### [WHAT TO WORK ON]
Reproduce exactly, and only, the lines of the material below running from the line bearing "Binder tyrosine 26" through the line bearing "### Step 3: tyrosine 43 to phenylalanine". Leave any pictures out.

****

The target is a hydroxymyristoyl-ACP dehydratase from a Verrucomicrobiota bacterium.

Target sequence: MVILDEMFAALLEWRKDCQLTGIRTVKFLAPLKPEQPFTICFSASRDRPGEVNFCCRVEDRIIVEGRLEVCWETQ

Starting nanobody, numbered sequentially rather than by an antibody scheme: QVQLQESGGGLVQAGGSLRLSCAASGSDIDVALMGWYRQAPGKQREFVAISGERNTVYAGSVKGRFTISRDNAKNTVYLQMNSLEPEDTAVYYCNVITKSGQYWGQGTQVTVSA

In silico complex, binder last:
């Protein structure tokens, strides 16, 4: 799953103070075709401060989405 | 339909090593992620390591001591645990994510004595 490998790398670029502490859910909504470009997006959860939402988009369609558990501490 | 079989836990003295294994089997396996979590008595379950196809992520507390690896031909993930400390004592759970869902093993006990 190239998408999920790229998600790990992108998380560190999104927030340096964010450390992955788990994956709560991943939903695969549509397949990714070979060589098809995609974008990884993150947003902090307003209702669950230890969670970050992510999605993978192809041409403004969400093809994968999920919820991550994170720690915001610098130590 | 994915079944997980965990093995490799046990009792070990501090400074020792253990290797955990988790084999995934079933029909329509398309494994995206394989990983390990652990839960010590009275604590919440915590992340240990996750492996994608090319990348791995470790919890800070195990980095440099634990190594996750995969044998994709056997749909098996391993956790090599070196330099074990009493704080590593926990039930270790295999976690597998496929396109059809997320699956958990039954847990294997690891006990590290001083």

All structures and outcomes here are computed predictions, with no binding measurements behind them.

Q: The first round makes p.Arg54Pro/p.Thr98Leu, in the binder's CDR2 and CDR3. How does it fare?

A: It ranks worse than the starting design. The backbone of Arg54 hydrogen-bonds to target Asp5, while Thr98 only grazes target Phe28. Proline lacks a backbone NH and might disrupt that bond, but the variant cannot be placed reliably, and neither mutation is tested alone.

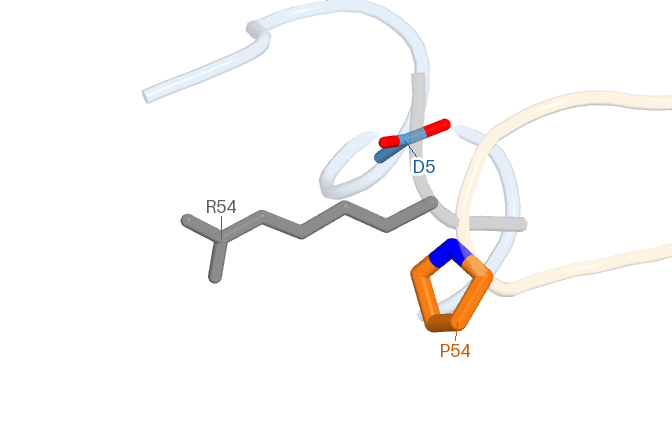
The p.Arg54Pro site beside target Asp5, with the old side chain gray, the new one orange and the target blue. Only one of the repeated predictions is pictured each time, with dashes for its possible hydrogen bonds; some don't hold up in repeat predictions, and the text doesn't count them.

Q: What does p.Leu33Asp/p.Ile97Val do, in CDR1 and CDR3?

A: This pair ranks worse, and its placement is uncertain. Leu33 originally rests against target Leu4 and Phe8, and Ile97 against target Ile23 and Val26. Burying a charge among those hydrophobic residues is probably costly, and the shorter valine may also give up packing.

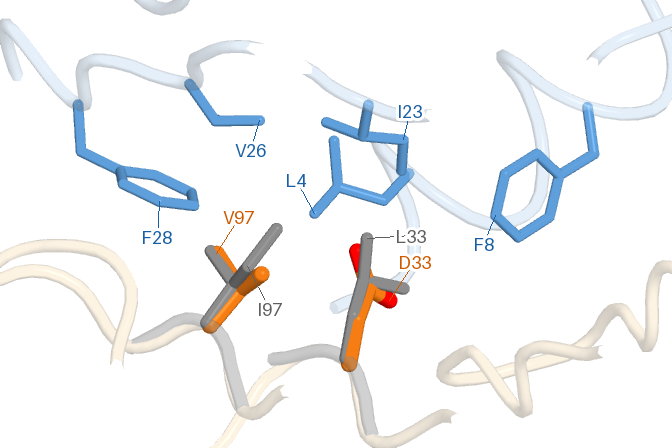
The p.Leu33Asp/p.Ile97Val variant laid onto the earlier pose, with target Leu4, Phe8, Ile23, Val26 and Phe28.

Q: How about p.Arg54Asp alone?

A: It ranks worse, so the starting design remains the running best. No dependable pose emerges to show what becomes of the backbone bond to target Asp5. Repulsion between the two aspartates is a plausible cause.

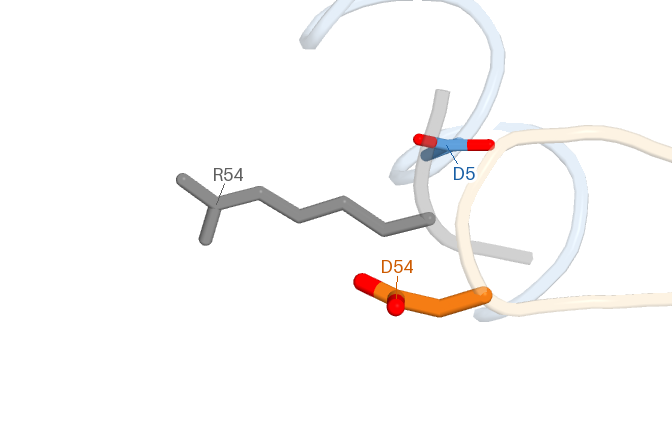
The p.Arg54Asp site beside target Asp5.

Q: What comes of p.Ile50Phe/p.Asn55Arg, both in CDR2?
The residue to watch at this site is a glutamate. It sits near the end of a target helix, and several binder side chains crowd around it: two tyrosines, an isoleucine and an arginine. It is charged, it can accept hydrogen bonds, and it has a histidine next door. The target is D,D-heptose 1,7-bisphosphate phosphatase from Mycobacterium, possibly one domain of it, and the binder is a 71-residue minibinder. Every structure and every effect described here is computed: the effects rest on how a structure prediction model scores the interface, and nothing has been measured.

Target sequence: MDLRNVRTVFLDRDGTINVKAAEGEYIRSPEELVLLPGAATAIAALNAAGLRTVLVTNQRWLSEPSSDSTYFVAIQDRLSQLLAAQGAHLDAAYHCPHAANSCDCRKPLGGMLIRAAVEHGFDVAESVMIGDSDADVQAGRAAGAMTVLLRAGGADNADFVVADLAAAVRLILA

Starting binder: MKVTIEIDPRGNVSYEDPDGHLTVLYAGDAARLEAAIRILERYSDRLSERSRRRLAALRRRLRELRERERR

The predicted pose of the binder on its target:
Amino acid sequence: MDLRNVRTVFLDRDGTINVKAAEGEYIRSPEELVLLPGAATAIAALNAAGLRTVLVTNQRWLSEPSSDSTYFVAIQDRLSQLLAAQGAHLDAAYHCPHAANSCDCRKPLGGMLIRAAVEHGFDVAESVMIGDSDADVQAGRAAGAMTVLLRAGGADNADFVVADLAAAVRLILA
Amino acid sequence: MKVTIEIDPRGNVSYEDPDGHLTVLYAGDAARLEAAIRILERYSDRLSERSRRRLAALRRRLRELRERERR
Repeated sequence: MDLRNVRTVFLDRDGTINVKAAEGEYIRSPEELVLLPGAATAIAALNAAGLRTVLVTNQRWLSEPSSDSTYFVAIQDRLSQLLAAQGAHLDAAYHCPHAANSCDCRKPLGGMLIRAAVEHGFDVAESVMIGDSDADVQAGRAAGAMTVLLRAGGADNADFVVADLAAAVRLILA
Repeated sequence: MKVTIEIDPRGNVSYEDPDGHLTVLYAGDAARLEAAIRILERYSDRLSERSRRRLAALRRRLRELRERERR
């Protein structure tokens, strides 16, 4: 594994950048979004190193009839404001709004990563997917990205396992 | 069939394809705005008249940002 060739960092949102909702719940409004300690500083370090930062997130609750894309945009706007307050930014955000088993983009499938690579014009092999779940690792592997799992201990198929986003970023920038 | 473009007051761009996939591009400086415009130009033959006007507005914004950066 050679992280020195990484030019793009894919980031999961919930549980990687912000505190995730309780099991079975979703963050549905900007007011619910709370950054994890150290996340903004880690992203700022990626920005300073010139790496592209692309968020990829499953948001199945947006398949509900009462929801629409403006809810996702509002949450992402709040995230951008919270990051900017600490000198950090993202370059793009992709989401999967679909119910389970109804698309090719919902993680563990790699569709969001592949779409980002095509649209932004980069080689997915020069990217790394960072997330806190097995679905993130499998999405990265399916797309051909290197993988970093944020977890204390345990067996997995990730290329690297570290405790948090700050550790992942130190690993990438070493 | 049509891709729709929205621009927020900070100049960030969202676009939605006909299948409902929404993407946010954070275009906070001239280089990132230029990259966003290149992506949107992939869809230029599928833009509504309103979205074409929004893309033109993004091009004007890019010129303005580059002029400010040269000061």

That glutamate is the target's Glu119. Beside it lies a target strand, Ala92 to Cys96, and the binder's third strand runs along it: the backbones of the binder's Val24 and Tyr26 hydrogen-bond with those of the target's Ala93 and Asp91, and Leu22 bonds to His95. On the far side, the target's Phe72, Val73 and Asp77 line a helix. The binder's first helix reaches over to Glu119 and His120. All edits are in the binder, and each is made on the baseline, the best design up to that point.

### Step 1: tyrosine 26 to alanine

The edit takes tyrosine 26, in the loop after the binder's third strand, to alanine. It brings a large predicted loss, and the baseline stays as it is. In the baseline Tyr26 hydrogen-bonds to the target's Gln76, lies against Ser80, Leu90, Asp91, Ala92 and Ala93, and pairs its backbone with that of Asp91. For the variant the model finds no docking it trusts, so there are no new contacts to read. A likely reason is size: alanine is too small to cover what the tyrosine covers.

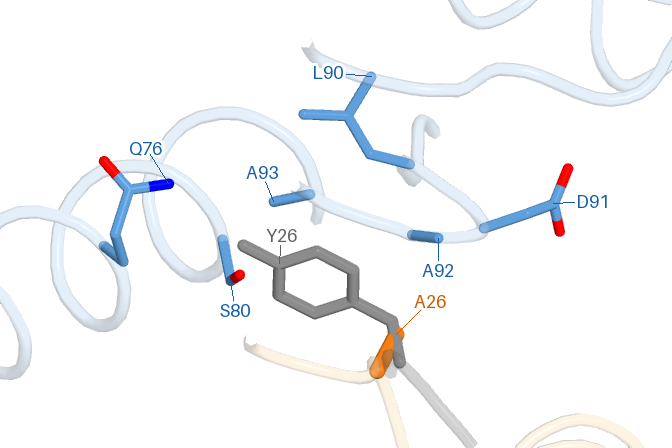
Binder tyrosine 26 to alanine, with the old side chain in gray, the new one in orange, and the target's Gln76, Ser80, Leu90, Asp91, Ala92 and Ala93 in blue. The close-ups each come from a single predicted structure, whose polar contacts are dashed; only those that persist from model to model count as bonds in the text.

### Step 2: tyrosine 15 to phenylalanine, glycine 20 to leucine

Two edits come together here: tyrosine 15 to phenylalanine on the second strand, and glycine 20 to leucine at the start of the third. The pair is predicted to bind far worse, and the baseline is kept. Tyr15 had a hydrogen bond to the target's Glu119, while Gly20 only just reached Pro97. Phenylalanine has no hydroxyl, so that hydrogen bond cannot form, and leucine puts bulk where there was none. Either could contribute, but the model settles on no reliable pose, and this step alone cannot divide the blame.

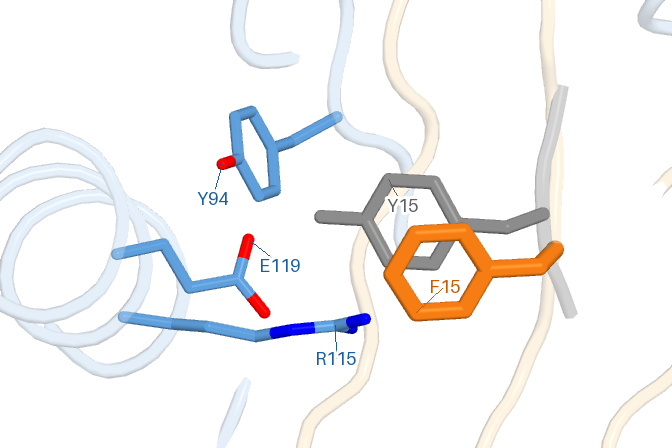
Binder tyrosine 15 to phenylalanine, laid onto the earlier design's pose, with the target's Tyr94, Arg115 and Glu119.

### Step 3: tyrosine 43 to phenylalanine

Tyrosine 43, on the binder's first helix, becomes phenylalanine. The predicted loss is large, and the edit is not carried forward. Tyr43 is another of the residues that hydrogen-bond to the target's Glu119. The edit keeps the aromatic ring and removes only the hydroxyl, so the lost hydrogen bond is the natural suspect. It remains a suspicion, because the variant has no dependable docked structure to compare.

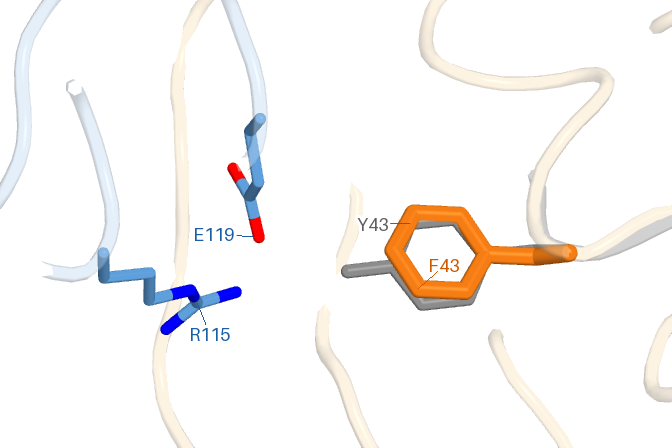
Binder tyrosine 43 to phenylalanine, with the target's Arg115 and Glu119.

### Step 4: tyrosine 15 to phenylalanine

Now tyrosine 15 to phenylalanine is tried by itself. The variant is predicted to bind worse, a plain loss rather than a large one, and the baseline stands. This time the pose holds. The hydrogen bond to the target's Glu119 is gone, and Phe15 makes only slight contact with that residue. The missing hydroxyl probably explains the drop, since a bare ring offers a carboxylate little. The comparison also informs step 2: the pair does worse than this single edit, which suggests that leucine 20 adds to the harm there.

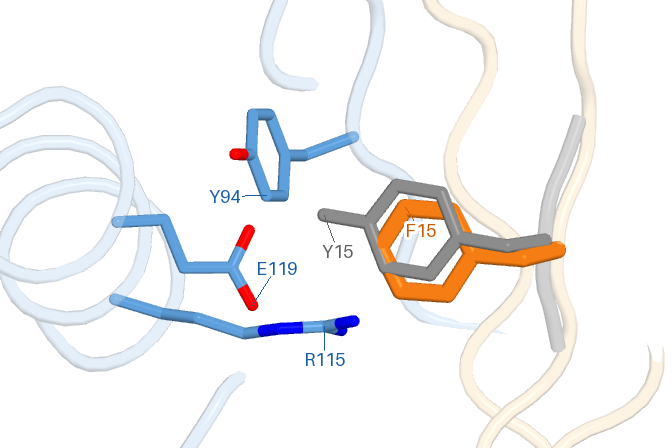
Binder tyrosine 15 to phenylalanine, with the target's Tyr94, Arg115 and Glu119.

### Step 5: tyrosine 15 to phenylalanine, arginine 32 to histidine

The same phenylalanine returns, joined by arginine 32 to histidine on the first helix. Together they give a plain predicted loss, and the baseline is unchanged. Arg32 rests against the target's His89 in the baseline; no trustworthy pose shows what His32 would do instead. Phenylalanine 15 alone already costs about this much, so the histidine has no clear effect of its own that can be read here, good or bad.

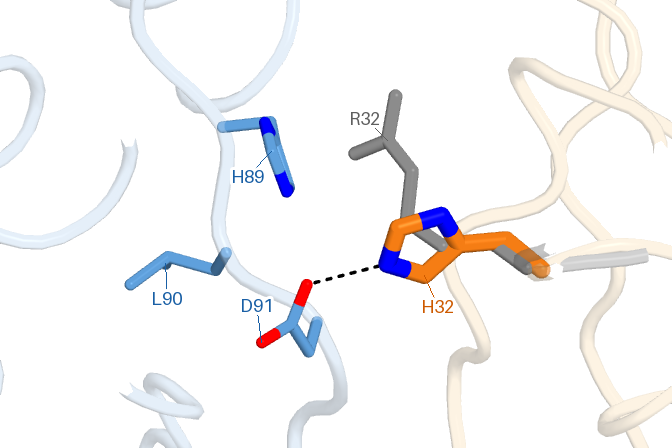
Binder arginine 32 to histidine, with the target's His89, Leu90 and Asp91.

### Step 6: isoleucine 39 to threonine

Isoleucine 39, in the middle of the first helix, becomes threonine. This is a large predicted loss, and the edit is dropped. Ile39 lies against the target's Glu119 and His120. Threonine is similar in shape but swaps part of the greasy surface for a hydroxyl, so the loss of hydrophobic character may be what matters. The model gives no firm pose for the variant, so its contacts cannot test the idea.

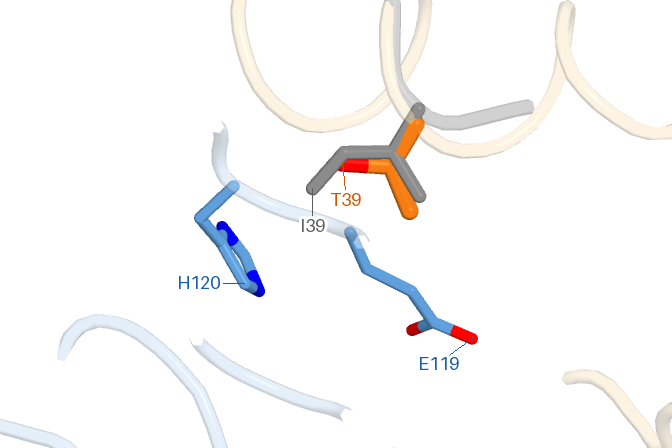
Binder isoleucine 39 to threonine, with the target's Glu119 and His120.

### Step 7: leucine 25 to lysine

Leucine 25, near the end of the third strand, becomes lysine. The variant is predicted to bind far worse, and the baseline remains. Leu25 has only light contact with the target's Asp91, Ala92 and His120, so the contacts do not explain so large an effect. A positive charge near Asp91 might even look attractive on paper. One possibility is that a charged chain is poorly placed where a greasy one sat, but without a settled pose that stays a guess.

****

### [RESULT FOR THIS EXERCISE]
Binder tyrosine 26 to alanine, with the old side chain in gray, the new one in orange, and the target's Gln76, Ser80, Leu90, Asp91, Ala92 and Ala93 in blue. The close-ups each come from a single predicted structure, whose polar contacts are dashed; only those that persist from model to model count as bonds in the text.

### Step 2: tyrosine 15 to phenylalanine, glycine 20 to leucine

Two edits come together here: tyrosine 15 to phenylalanine on the second strand, and glycine 20 to leucine at the start of the third. The pair is predicted to bind far worse, and the baseline is kept. Tyr15 had a hydrogen bond to the target's Glu119, while Gly20 only just reached Pro97. Phenylalanine has no hydroxyl, so that hydrogen bond cannot form, and leucine puts bulk where there was none. Either could contribute, but the model settles on no reliable pose, and this step alone cannot divide the blame.

Binder tyrosine 15 to phenylalanine, laid onto the earlier design's pose, with the target's Tyr94, Arg115 and Glu119.

### Step 3: tyrosine 43 to phenylalanine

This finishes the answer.